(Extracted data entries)
━━━━━━━━

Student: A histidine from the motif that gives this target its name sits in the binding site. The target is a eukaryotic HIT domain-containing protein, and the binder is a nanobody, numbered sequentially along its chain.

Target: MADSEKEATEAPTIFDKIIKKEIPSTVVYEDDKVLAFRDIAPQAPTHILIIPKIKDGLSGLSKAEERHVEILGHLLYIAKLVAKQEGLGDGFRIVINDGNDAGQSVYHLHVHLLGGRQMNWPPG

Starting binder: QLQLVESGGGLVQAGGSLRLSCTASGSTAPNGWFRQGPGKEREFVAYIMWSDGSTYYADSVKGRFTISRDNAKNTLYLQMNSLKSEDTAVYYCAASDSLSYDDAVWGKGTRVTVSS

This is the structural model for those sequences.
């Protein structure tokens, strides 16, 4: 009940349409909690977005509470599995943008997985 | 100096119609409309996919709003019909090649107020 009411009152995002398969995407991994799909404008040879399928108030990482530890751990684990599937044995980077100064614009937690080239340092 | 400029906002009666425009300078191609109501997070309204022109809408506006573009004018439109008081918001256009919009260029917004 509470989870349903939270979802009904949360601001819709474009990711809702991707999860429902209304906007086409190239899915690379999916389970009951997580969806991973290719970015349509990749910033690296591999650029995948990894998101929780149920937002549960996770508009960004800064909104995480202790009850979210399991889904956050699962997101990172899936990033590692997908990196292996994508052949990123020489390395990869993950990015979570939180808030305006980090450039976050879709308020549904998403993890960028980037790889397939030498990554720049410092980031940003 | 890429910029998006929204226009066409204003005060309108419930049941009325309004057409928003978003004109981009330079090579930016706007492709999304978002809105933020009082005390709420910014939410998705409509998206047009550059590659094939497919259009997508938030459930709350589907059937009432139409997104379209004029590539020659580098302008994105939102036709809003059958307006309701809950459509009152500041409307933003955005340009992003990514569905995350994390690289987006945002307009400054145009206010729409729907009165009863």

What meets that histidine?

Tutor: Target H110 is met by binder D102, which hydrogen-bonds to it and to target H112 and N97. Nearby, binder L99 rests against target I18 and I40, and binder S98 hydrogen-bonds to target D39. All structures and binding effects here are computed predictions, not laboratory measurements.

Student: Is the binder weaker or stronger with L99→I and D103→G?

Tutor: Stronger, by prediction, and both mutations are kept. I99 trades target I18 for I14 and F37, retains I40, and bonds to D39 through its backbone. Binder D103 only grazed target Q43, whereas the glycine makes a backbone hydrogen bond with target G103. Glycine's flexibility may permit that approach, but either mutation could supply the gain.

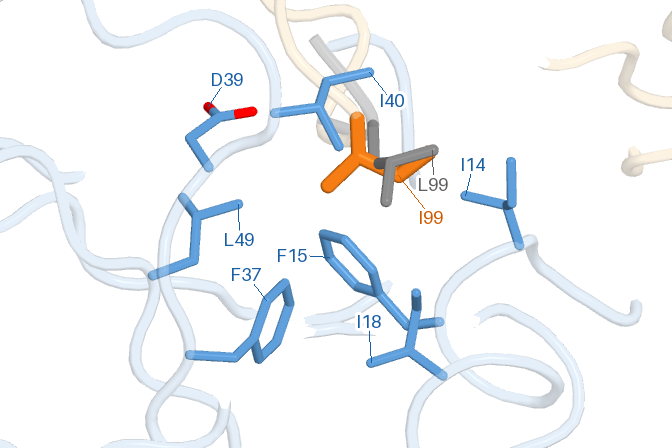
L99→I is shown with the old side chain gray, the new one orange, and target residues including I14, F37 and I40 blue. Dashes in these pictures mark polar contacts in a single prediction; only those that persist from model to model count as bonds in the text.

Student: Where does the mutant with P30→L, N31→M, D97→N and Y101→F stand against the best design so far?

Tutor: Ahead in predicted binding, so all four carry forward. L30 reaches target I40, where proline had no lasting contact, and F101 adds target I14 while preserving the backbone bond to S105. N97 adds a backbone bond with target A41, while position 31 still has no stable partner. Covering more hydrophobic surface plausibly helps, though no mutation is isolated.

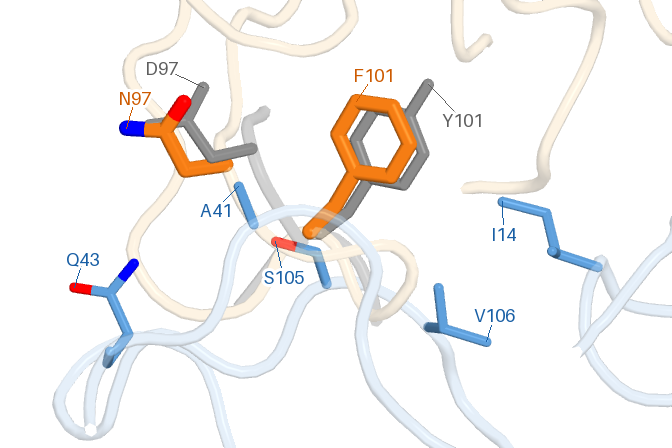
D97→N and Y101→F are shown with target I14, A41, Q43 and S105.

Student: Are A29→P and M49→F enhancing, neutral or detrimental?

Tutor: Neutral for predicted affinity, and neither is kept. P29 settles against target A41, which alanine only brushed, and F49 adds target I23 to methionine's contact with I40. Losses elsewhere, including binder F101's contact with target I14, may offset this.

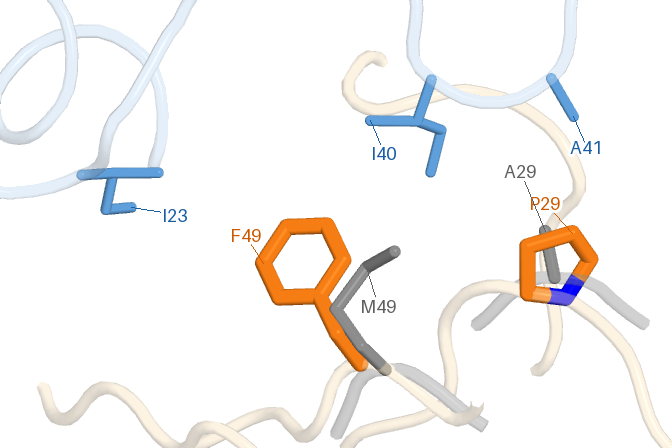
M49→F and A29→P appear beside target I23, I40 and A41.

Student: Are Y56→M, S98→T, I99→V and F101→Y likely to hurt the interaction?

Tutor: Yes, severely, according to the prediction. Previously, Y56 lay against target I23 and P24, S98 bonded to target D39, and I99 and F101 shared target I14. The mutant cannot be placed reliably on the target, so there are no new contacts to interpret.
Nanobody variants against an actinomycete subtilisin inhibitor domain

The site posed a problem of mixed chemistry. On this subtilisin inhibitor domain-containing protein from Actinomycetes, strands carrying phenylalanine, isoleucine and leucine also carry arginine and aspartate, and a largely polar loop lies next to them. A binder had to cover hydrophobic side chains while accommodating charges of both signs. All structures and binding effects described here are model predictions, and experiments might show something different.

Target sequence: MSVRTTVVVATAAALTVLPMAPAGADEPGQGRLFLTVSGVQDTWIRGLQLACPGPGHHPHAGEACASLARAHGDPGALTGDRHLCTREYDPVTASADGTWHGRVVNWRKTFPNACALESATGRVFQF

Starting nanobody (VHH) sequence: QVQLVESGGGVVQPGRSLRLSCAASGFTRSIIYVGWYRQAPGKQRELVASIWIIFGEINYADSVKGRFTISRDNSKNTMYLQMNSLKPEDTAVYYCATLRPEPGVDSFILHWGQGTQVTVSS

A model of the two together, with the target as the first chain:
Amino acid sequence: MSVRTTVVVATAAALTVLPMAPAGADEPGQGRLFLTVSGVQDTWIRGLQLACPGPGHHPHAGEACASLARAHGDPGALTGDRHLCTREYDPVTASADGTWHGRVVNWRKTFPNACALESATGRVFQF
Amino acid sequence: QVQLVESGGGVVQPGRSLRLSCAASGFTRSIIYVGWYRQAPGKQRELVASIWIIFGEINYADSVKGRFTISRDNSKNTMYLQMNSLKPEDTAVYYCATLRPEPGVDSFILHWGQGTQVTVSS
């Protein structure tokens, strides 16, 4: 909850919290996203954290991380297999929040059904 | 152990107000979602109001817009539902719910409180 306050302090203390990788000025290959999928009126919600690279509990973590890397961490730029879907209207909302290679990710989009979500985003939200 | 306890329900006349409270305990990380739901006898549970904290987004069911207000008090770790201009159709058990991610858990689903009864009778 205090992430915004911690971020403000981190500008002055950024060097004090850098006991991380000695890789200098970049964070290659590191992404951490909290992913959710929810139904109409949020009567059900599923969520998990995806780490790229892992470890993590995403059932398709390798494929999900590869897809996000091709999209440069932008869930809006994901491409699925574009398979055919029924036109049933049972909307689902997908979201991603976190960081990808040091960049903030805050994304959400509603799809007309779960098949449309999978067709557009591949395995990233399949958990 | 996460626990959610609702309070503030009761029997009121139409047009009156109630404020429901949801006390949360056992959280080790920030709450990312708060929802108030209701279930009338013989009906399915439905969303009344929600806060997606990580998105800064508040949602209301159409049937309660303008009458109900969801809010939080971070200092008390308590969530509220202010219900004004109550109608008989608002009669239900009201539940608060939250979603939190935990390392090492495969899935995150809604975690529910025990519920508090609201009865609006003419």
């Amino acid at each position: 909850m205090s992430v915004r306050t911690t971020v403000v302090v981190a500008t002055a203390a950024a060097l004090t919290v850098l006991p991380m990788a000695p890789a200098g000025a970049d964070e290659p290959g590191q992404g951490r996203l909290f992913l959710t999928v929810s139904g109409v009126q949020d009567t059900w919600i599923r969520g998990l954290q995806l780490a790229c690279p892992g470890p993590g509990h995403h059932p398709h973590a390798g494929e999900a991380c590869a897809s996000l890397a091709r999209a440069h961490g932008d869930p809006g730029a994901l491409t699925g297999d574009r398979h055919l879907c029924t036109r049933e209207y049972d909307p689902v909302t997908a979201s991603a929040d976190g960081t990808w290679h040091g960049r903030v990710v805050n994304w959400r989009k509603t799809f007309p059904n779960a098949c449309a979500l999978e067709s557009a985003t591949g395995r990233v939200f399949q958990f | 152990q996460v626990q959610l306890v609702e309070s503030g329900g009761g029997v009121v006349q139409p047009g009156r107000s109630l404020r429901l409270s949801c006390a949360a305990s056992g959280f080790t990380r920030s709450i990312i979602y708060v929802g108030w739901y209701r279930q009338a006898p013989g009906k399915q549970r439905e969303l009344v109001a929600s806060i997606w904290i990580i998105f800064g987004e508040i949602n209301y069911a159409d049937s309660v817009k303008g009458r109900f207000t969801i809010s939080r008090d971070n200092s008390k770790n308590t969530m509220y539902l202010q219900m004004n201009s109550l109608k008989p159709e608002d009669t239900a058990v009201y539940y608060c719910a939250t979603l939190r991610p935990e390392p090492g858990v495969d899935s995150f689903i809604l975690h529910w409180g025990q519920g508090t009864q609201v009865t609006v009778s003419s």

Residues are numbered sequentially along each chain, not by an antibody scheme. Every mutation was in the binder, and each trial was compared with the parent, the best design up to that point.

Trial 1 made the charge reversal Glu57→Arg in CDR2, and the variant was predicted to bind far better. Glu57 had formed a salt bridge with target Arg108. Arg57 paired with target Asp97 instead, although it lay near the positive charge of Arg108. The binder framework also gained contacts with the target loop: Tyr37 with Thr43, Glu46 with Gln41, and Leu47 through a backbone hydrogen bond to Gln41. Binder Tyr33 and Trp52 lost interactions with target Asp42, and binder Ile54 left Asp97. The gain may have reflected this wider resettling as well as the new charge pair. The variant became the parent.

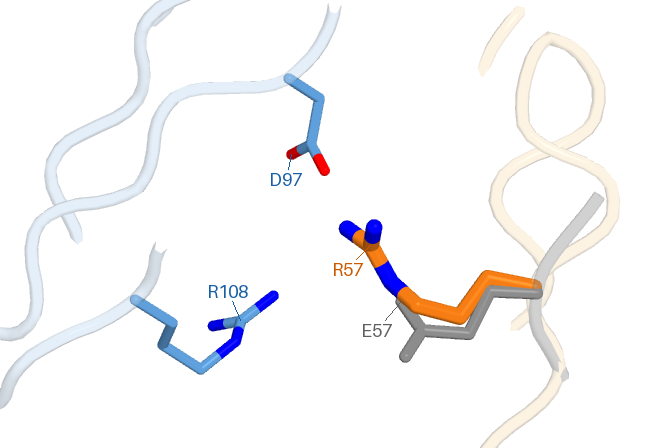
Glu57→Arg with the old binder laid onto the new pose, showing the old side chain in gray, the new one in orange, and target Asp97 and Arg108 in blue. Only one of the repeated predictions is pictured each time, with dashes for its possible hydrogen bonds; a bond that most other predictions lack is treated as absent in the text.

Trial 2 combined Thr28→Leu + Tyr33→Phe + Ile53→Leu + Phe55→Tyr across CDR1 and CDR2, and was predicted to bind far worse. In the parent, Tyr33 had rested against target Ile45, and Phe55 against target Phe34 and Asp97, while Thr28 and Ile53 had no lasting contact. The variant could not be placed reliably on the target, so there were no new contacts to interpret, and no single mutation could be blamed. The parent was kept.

━━━━━━━━

# Work order
Output only the lines above from the one containing "Student: Are A29→P" to the one containing "Nanobody variants against", both included, exactly as written and with no pictures.

# Answer for the task
Student: Are A29→P and M49→F enhancing, neutral or detrimental?

Tutor: Neutral for predicted affinity, and neither is kept. P29 settles against target A41, which alanine only brushed, and F49 adds target I23 to methionine's contact with I40. Losses elsewhere, including binder F101's contact with target I14, may offset this.

M49→F and A29→P appear beside target I23, I40 and A41.

Student: Are Y56→M, S98→T, I99→V and F101→Y likely to hurt the interaction?

Tutor: Yes, severely, according to the prediction. Previously, Y56 lay against target I23 and P24, S98 bonded to target D39, and I99 and F101 shared target I14. The mutant cannot be placed reliably on the target, so there are no new contacts to interpret.
Nanobody variants against an actinomycete subtilisin inhibitor domain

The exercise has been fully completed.